▶ Records shown:
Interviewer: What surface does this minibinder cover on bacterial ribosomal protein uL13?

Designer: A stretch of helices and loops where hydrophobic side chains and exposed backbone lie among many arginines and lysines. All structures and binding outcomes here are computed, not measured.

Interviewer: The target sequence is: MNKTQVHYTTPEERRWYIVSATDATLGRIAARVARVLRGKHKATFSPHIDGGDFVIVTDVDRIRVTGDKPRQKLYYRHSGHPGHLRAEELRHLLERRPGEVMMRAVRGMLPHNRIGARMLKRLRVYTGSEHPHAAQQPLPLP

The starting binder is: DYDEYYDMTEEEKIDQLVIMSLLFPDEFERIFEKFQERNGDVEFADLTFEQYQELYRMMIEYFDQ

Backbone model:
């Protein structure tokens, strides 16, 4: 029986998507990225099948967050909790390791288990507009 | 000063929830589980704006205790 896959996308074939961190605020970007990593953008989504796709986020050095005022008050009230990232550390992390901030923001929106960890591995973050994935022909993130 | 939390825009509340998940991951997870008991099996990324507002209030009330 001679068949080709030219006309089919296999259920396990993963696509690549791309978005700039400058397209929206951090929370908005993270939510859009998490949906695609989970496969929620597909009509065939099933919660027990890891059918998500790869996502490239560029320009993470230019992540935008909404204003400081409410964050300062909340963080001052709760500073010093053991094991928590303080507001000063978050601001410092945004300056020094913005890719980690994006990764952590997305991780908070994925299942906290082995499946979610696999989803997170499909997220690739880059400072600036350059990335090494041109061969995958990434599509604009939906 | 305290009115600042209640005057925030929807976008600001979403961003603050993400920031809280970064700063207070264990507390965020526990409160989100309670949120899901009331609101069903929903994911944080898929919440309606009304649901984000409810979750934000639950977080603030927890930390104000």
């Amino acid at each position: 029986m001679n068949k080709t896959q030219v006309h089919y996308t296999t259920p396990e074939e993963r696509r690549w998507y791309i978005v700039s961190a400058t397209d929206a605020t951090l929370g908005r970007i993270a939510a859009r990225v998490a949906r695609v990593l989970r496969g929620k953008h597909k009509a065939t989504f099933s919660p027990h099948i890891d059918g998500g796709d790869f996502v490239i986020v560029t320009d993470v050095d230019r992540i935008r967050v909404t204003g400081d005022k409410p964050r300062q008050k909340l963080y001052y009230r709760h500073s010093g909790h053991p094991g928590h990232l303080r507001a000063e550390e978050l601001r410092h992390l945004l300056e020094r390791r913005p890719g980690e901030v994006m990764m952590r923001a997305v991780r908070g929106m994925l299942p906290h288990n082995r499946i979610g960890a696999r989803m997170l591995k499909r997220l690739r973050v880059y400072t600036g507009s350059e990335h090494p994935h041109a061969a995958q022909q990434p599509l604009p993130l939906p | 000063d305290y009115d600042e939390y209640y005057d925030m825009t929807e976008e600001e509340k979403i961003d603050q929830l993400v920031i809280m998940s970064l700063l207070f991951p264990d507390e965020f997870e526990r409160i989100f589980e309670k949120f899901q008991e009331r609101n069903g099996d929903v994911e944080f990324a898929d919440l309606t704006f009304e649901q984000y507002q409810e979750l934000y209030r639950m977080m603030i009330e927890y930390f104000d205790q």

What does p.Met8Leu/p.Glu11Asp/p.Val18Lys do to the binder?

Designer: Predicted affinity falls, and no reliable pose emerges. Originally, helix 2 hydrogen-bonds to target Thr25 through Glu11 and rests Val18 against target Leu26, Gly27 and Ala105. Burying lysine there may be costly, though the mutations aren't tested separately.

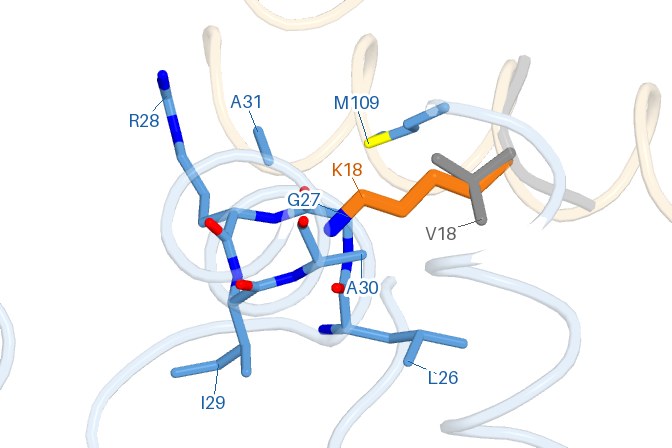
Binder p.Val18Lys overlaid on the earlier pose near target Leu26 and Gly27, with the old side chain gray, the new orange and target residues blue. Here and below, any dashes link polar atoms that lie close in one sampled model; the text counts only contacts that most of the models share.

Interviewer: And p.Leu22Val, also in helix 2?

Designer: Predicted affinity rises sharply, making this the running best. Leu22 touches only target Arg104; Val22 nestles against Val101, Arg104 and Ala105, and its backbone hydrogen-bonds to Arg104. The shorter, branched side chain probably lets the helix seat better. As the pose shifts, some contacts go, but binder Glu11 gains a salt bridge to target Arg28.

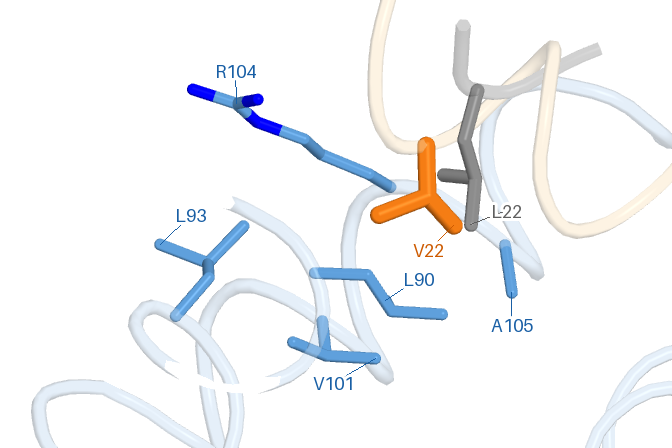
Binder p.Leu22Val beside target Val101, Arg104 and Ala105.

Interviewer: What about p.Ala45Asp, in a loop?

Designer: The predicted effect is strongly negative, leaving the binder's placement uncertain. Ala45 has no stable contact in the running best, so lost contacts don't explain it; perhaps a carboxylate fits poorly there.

▶ Activity: Output all of the records exactly as they appear above, but not the pictures.

▶ Solved exercise:
Interviewer: What surface does this minibinder cover on bacterial ribosomal protein uL13?

Designer: A stretch of helices and loops where hydrophobic side chains and exposed backbone lie among many arginines and lysines. All structures and binding outcomes here are computed, not measured.

Interviewer: The target sequence is: MNKTQVHYTTPEERRWYIVSATDATLGRIAARVARVLRGKHKATFSPHIDGGDFVIVTDVDRIRVTGDKPRQKLYYRHSGHPGHLRAEELRHLLERRPGEVMMRAVRGMLPHNRIGARMLKRLRVYTGSEHPHAAQQPLPLP

The starting binder is: DYDEYYDMTEEEKIDQLVIMSLLFPDEFERIFEKFQERNGDVEFADLTFEQYQELYRMMIEYFDQ

Backbone model:
């Protein structure tokens, strides 16, 4: 029986998507990225099948967050909790390791288990507009 | 000063929830589980704006205790 896959996308074939961190605020970007990593953008989504796709986020050095005022008050009230990232550390992390901030923001929106960890591995973050994935022909993130 | 939390825009509340998940991951997870008991099996990324507002209030009330 001679068949080709030219006309089919296999259920396990993963696509690549791309978005700039400058397209929206951090929370908005993270939510859009998490949906695609989970496969929620597909009509065939099933919660027990890891059918998500790869996502490239560029320009993470230019992540935008909404204003400081409410964050300062909340963080001052709760500073010093053991094991928590303080507001000063978050601001410092945004300056020094913005890719980690994006990764952590997305991780908070994925299942906290082995499946979610696999989803997170499909997220690739880059400072600036350059990335090494041109061969995958990434599509604009939906 | 305290009115600042209640005057925030929807976008600001979403961003603050993400920031809280970064700063207070264990507390965020526990409160989100309670949120899901009331609101069903929903994911944080898929919440309606009304649901984000409810979750934000639950977080603030927890930390104000």
């Amino acid at each position: 029986m001679n068949k080709t896959q030219v006309h089919y996308t296999t259920p396990e074939e993963r696509r690549w998507y791309i978005v700039s961190a400058t397209d929206a605020t951090l929370g908005r970007i993270a939510a859009r990225v998490a949906r695609v990593l989970r496969g929620k953008h597909k009509a065939t989504f099933s919660p027990h099948i890891d059918g998500g796709d790869f996502v490239i986020v560029t320009d993470v050095d230019r992540i935008r967050v909404t204003g400081d005022k409410p964050r300062q008050k909340l963080y001052y009230r709760h500073s010093g909790h053991p094991g928590h990232l303080r507001a000063e550390e978050l601001r410092h992390l945004l300056e020094r390791r913005p890719g980690e901030v994006m990764m952590r923001a997305v991780r908070g929106m994925l299942p906290h288990n082995r499946i979610g960890a696999r989803m997170l591995k499909r997220l690739r973050v880059y400072t600036g507009s350059e990335h090494p994935h041109a061969a995958q022909q990434p599509l604009p993130l939906p | 000063d305290y009115d600042e939390y209640y005057d925030m825009t929807e976008e600001e509340k979403i961003d603050q929830l993400v920031i809280m998940s970064l700063l207070f991951p264990d507390e965020f997870e526990r409160i989100f589980e309670k949120f899901q008991e009331r609101n069903g099996d929903v994911e944080f990324a898929d919440l309606t704006f009304e649901q984000y507002q409810e979750l934000y209030r639950m977080m603030i009330e927890y930390f104000d205790q």

What does p.Met8Leu/p.Glu11Asp/p.Val18Lys do to the binder?

Designer: Predicted affinity falls, and no reliable pose emerges. Originally, helix 2 hydrogen-bonds to target Thr25 through Glu11 and rests Val18 against target Leu26, Gly27 and Ala105. Burying lysine there may be costly, though the mutations aren't tested separately.

Binder p.Val18Lys overlaid on the earlier pose near target Leu26 and Gly27, with the old side chain gray, the new orange and target residues blue. Here and below, any dashes link polar atoms that lie close in one sampled model; the text counts only contacts that most of the models share.

Interviewer: And p.Leu22Val, also in helix 2?

Designer: Predicted affinity rises sharply, making this the running best. Leu22 touches only target Arg104; Val22 nestles against Val101, Arg104 and Ala105, and its backbone hydrogen-bonds to Arg104. The shorter, branched side chain probably lets the helix seat better. As the pose shifts, some contacts go, but binder Glu11 gains a salt bridge to target Arg28.

Binder p.Leu22Val beside target Val101, Arg104 and Ala105.

Interviewer: What about p.Ala45Asp, in a loop?

Designer: The predicted effect is strongly negative, leaving the binder's placement uncertain. Ala45 has no stable contact in the running best, so lost contacts don't explain it; perhaps a carboxylate fits poorly there.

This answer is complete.